• REQUIRED WORK:
For every line in the records that has the word "against", make a copy.

*** SUPPLIED RECORDS ***

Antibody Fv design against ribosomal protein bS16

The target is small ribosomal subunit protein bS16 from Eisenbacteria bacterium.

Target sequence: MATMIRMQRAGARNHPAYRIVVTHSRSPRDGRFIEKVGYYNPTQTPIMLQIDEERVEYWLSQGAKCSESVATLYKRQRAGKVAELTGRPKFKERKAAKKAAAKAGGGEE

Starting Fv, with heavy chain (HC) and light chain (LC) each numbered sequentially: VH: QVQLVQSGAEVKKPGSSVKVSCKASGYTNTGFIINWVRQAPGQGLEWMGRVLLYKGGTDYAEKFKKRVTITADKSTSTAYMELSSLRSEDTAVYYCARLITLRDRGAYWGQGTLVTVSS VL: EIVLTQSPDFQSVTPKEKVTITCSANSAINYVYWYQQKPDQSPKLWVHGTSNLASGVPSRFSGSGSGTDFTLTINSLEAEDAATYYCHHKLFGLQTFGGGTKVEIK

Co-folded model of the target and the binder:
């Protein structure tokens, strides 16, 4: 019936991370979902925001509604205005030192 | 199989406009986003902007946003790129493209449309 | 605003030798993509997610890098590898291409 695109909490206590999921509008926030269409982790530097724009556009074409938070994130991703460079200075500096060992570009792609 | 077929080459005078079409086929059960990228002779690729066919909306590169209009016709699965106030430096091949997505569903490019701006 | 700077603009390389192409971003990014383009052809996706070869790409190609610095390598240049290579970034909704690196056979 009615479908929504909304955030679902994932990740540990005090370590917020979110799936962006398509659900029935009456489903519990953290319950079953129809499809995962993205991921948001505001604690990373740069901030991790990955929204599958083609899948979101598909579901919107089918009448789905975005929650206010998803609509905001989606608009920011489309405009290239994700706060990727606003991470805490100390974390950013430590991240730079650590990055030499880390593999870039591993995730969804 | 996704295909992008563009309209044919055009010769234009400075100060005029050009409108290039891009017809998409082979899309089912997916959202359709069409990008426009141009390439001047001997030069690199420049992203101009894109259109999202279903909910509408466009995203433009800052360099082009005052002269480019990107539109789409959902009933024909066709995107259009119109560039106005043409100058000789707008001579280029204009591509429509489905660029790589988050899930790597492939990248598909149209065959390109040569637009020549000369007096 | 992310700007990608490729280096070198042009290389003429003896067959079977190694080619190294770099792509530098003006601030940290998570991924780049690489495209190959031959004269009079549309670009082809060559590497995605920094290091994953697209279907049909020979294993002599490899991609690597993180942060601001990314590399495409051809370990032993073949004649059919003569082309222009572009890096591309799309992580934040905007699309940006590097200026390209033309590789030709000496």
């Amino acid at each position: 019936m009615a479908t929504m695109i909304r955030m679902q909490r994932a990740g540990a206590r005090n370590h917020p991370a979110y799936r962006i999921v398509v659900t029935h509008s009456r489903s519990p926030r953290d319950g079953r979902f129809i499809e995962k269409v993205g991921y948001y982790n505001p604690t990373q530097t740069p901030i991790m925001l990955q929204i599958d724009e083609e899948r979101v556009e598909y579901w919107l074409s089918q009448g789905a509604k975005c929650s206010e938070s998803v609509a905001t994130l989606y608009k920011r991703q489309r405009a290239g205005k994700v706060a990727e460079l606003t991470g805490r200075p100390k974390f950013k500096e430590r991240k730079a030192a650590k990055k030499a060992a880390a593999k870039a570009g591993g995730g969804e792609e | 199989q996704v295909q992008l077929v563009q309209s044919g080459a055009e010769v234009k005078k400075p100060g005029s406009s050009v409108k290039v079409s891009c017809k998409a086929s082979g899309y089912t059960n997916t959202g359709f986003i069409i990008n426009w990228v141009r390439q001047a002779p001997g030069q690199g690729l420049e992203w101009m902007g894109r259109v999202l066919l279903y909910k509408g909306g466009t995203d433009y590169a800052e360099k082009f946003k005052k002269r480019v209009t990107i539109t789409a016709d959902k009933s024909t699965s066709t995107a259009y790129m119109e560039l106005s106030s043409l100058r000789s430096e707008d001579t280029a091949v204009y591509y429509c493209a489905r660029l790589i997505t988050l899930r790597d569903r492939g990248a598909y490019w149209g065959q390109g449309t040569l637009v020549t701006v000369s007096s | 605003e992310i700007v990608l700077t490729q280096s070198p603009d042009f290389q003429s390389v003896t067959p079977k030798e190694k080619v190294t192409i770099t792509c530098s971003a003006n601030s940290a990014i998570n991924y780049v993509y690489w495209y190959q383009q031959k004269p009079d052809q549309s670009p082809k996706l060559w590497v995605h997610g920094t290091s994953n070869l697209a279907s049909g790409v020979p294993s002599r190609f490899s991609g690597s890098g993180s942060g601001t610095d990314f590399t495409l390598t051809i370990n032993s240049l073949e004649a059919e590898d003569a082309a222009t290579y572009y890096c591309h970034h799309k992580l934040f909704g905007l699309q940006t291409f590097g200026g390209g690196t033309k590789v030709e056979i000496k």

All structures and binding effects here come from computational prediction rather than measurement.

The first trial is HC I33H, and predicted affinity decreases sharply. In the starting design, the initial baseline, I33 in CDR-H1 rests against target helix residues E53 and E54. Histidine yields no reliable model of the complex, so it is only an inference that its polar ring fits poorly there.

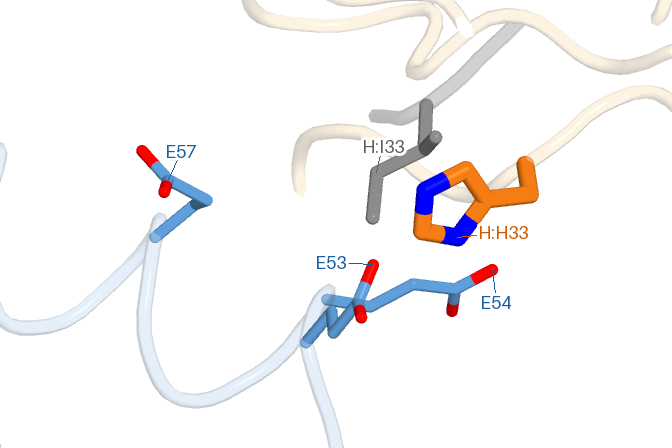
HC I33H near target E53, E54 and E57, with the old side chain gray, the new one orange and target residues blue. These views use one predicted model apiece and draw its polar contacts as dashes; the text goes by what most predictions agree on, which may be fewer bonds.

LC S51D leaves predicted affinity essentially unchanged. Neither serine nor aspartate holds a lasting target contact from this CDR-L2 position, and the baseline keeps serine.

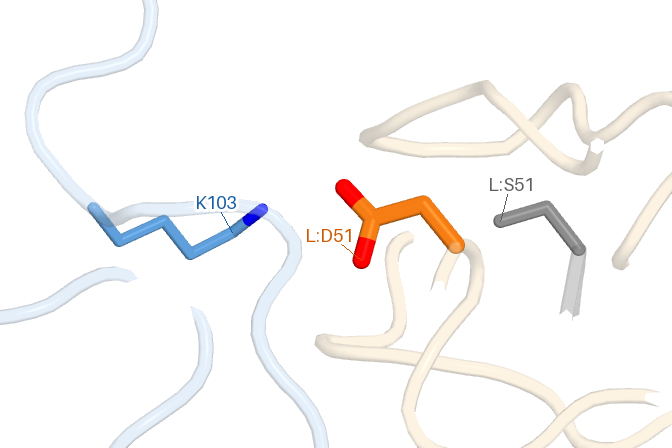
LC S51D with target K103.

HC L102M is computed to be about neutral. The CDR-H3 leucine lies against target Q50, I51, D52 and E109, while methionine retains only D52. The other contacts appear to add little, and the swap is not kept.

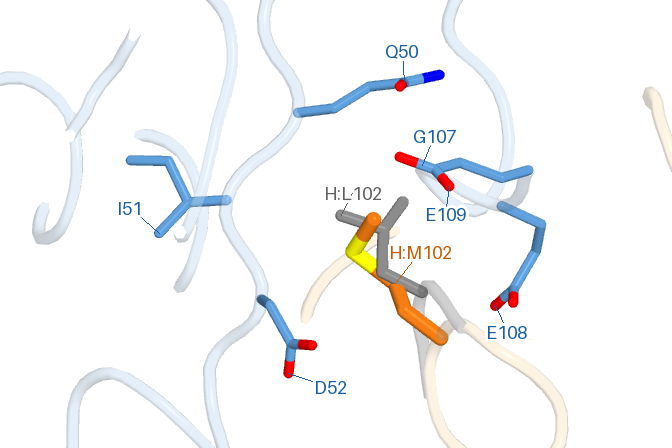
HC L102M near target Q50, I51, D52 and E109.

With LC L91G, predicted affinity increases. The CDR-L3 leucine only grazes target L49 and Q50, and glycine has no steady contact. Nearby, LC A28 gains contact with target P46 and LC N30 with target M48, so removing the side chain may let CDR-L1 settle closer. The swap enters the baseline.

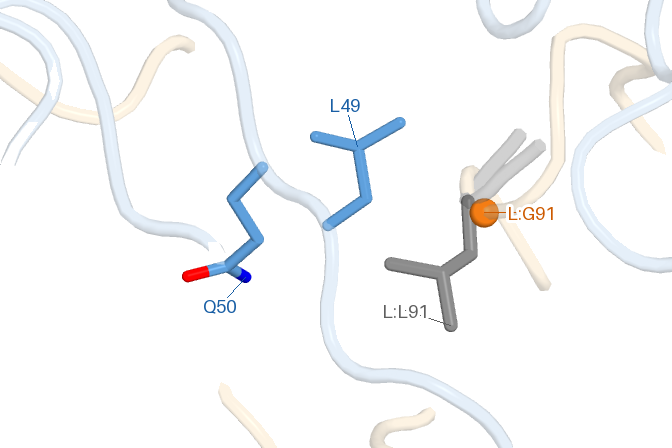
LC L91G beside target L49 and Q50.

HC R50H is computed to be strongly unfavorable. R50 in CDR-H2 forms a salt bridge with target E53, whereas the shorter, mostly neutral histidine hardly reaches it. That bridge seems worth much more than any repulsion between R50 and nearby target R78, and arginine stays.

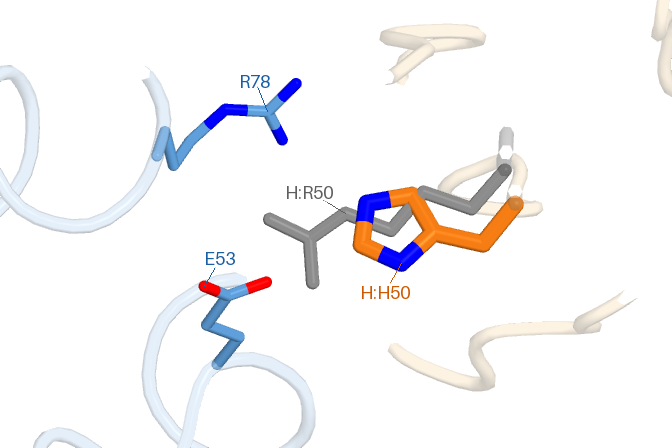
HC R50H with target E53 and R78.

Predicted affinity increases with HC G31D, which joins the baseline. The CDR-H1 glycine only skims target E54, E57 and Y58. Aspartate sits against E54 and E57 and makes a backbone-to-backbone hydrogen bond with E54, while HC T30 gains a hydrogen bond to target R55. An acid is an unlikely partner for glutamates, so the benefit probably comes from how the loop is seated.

*** End of SUPPLIED RECORDS ***

• TASK RESPONSE:
Antibody Fv design against ribosomal protein bS16
The first trial is HC I33H, and predicted affinity decreases sharply. In the starting design, the initial baseline, I33 in CDR-H1 rests against target helix residues E53 and E54. Histidine yields no reliable model of the complex, so it is only an inference that its polar ring fits poorly there.
HC L102M is computed to be about neutral. The CDR-H3 leucine lies against target Q50, I51, D52 and E109, while methionine retains only D52. The other contacts appear to add little, and the swap is not kept.
Predicted affinity increases with HC G31D, which joins the baseline. The CDR-H1 glycine only skims target E54, E57 and Y58. Aspartate sits against E54 and E57 and makes a backbone-to-backbone hydrogen bond with E54, while HC T30 gains a hydrogen bond to target R55. An acid is an unlikely partner for glutamates, so the benefit probably comes from how the loop is seated.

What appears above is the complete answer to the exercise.